→ **Records shown**
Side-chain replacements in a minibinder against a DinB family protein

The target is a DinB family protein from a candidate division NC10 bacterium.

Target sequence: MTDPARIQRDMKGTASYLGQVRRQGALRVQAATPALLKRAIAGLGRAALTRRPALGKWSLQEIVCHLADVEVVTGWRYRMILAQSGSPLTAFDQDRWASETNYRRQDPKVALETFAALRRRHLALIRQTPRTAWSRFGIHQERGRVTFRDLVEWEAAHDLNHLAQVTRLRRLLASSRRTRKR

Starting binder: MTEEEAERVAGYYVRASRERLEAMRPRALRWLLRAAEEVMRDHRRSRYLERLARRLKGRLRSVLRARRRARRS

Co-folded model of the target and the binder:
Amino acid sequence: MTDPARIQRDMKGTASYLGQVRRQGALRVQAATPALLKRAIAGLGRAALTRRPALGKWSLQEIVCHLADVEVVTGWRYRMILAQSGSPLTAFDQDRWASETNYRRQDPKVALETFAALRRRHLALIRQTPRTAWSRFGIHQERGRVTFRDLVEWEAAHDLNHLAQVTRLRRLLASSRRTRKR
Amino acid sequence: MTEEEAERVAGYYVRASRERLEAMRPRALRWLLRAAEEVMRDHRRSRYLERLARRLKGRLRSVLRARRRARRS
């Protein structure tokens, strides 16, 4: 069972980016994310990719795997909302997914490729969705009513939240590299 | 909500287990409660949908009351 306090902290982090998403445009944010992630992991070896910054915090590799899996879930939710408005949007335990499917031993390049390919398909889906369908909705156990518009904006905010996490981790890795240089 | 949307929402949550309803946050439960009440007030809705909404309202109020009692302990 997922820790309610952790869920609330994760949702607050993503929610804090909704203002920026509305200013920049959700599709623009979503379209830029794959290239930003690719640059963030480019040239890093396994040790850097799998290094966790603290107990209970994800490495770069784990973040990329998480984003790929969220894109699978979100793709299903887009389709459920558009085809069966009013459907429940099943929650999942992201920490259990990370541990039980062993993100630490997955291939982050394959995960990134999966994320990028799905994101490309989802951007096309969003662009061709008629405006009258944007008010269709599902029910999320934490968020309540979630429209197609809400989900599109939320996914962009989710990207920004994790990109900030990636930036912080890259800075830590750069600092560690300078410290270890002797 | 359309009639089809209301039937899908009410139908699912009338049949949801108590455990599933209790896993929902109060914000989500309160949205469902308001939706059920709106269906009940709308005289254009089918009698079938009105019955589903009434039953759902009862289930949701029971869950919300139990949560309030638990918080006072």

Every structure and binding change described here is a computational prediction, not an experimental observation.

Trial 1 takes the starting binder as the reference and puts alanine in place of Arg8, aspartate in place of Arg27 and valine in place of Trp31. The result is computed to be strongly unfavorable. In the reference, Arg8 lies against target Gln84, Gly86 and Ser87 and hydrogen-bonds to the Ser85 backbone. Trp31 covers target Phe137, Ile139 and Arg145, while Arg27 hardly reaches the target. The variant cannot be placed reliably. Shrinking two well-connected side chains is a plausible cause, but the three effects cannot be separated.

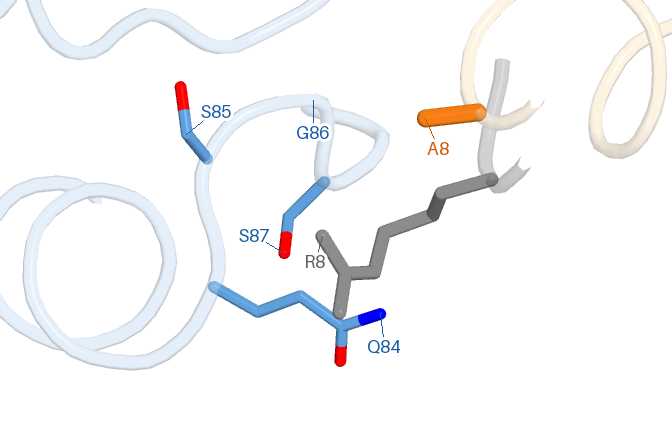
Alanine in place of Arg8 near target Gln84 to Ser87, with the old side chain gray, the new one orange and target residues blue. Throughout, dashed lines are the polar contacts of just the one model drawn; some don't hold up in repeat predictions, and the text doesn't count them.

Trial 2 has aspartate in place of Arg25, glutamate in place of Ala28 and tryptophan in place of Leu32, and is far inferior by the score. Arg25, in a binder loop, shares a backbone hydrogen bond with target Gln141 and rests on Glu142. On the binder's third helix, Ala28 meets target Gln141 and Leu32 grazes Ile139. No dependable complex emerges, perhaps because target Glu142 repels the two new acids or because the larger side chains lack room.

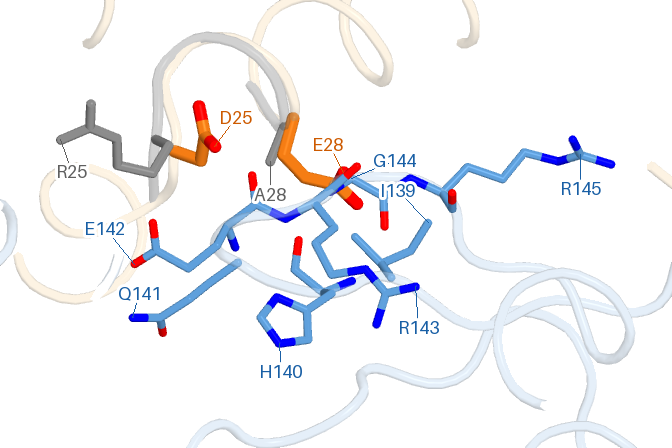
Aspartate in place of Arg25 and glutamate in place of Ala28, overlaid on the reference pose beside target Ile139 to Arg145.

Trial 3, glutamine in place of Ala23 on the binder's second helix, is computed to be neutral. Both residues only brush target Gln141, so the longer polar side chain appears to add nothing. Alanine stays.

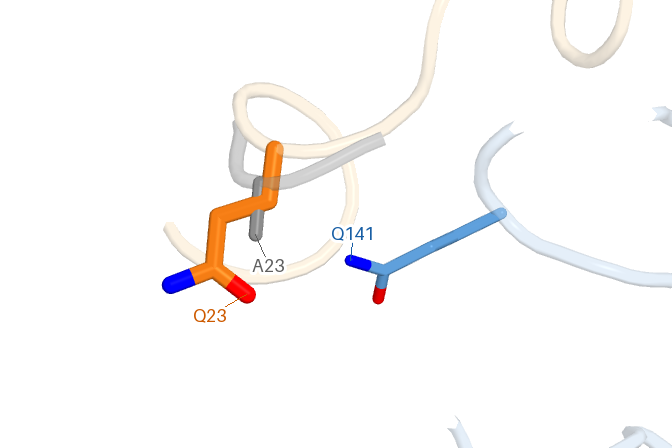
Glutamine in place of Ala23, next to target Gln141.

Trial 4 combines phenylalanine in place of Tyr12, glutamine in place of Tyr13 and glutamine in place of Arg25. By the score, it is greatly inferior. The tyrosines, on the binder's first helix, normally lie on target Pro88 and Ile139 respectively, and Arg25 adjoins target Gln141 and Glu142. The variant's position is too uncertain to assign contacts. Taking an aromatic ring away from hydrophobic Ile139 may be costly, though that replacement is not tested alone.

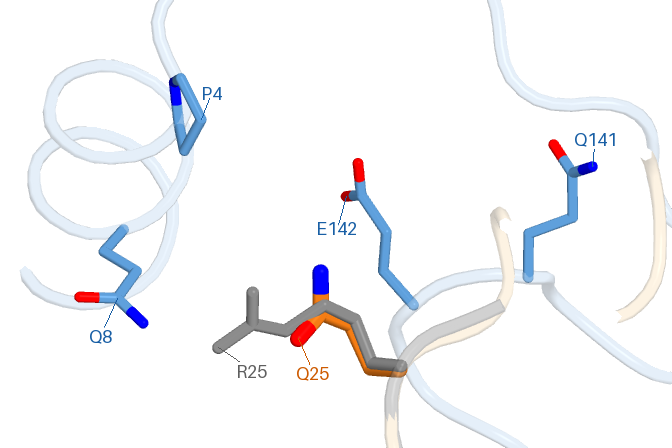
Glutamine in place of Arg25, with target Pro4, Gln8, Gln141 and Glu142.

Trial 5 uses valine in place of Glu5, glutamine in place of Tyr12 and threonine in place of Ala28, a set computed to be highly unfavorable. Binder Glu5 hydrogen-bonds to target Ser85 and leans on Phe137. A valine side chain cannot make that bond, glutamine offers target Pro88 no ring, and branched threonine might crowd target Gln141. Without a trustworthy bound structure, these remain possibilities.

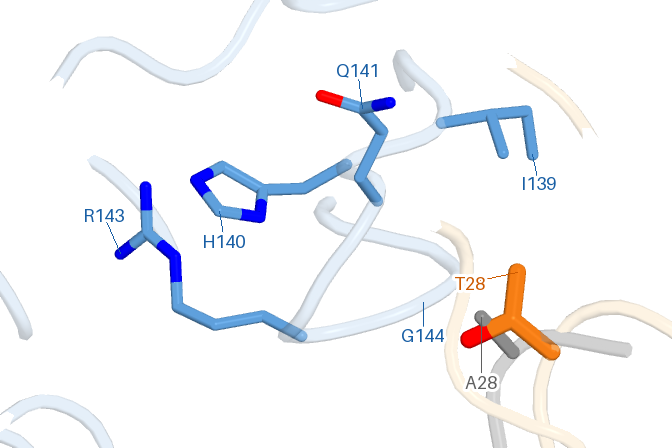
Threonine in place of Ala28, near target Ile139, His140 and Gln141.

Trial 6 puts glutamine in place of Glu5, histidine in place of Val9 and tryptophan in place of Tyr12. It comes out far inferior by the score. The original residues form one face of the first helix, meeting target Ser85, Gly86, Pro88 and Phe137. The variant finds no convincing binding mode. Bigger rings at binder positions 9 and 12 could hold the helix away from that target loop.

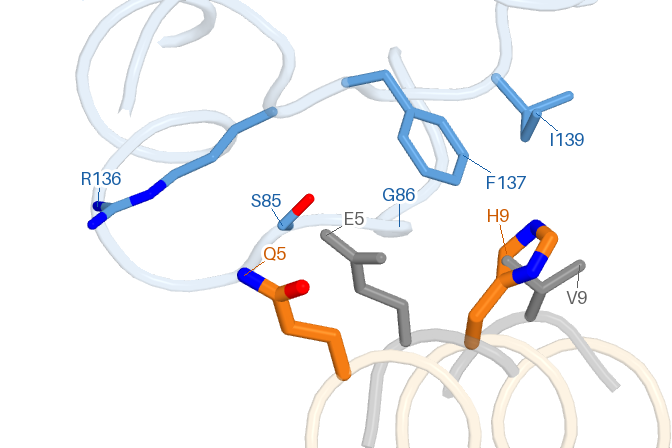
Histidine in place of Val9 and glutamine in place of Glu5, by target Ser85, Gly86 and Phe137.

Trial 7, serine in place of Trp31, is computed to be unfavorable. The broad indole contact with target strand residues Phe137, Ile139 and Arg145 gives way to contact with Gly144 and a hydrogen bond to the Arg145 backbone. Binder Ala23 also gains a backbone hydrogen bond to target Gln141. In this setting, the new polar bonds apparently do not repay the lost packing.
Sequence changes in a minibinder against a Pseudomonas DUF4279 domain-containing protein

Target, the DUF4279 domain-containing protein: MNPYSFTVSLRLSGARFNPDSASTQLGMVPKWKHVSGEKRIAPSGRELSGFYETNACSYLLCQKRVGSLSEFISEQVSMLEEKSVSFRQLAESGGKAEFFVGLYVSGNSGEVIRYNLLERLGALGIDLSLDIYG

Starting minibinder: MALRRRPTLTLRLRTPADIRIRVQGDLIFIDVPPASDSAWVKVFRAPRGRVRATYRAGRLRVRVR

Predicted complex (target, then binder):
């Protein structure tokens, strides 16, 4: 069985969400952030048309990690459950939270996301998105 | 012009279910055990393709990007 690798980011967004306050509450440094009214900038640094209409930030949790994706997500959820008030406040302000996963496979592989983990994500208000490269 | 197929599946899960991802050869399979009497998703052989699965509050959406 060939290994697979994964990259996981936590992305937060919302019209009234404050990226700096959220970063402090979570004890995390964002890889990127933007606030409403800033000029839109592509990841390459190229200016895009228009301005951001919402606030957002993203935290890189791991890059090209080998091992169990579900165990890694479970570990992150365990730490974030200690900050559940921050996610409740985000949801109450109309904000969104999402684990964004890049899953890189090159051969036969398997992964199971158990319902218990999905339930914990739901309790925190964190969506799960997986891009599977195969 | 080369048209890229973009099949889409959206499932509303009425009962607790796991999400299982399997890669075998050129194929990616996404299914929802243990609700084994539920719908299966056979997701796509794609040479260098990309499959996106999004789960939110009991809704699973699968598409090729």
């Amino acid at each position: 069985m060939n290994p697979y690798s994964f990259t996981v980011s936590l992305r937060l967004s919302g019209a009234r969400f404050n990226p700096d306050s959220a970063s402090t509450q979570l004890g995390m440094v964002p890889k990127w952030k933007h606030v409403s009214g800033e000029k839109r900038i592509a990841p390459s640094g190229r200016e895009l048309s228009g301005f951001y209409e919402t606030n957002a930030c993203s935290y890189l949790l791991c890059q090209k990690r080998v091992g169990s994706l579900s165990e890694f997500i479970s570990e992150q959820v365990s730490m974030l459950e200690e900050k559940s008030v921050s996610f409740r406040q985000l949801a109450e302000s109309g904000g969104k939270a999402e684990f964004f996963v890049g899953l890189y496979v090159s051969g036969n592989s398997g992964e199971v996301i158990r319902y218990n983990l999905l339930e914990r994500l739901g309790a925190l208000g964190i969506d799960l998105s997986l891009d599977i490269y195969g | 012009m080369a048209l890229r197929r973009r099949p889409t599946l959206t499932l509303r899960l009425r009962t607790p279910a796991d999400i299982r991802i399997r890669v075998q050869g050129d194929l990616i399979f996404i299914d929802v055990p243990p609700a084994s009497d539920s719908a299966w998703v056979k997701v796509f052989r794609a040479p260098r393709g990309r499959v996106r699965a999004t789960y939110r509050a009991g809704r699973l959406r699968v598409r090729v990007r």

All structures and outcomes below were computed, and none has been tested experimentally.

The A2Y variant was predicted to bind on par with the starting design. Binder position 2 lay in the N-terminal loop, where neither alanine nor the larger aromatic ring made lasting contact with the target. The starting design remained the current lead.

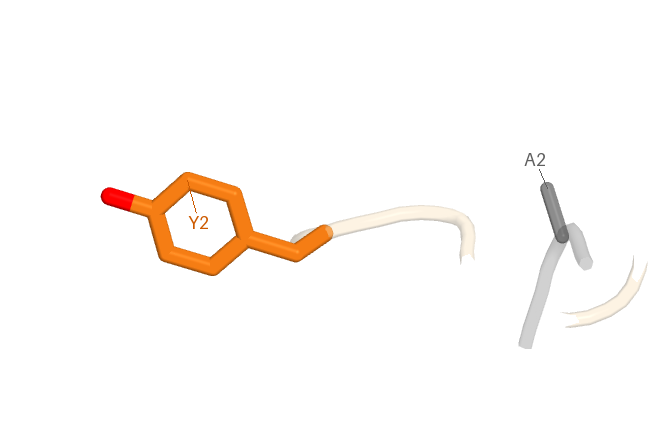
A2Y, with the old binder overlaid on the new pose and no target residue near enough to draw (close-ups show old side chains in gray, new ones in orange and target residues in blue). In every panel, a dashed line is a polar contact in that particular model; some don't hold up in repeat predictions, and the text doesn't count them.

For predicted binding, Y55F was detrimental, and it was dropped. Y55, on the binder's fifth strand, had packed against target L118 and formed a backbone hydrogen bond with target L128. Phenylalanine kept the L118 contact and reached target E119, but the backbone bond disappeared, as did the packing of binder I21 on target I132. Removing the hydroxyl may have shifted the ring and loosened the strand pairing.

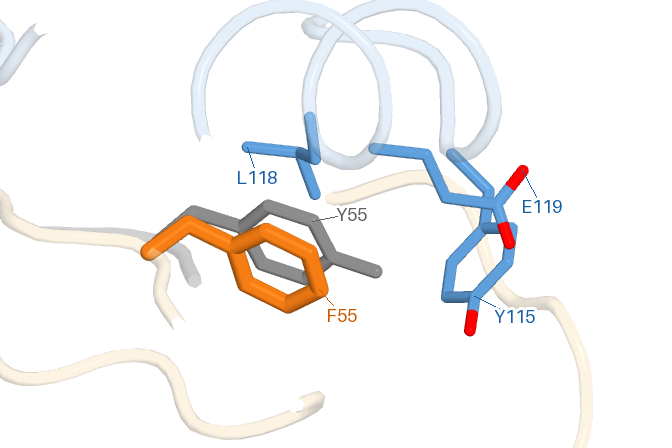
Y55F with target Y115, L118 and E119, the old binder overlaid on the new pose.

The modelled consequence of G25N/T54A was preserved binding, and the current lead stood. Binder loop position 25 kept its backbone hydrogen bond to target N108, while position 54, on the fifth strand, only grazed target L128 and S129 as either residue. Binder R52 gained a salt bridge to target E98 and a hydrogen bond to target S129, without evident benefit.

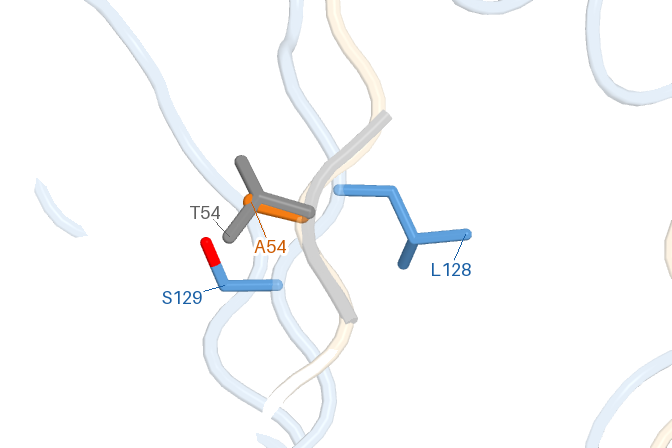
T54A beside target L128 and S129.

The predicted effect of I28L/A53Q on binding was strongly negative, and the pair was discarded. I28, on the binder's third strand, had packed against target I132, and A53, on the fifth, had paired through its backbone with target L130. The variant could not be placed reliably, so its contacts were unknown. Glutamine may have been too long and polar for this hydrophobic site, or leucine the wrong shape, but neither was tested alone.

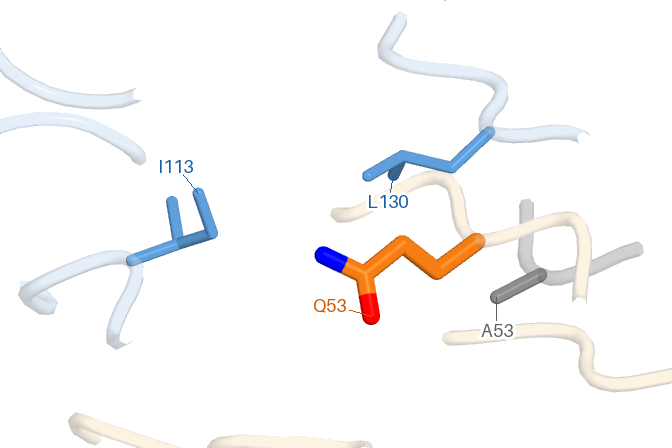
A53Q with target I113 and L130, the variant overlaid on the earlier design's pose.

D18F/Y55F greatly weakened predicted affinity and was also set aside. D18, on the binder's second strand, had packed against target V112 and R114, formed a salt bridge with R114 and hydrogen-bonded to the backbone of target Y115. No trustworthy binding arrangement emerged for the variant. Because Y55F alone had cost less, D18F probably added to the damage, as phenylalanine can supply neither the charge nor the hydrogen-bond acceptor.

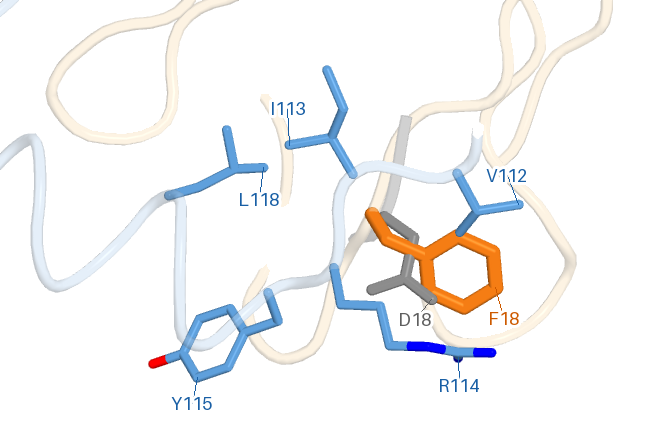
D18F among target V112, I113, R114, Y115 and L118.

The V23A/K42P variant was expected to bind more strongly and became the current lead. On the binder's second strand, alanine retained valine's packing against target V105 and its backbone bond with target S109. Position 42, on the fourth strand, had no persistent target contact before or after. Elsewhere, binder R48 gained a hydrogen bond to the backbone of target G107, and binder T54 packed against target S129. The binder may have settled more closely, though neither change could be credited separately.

→ **To do**
Within the listing above, count the lines that contain the string "MTDPARIQRDMKGTASYLGQVRRQGALRVQAATPALLKRAIAGLGRAALTRRPALGKWSLQEIVCHLADVEVVTGWRYRMILAQSGSPLTAFDQDRWASETNYRRQDPKVALETFAALRRRHLALIRQTPRTAWSRFGIHQERGRVTFRDLVEWEAAHDLNHLAQVTRLRRLLASSRRTRKR". Give only the number.

→ **Response**
2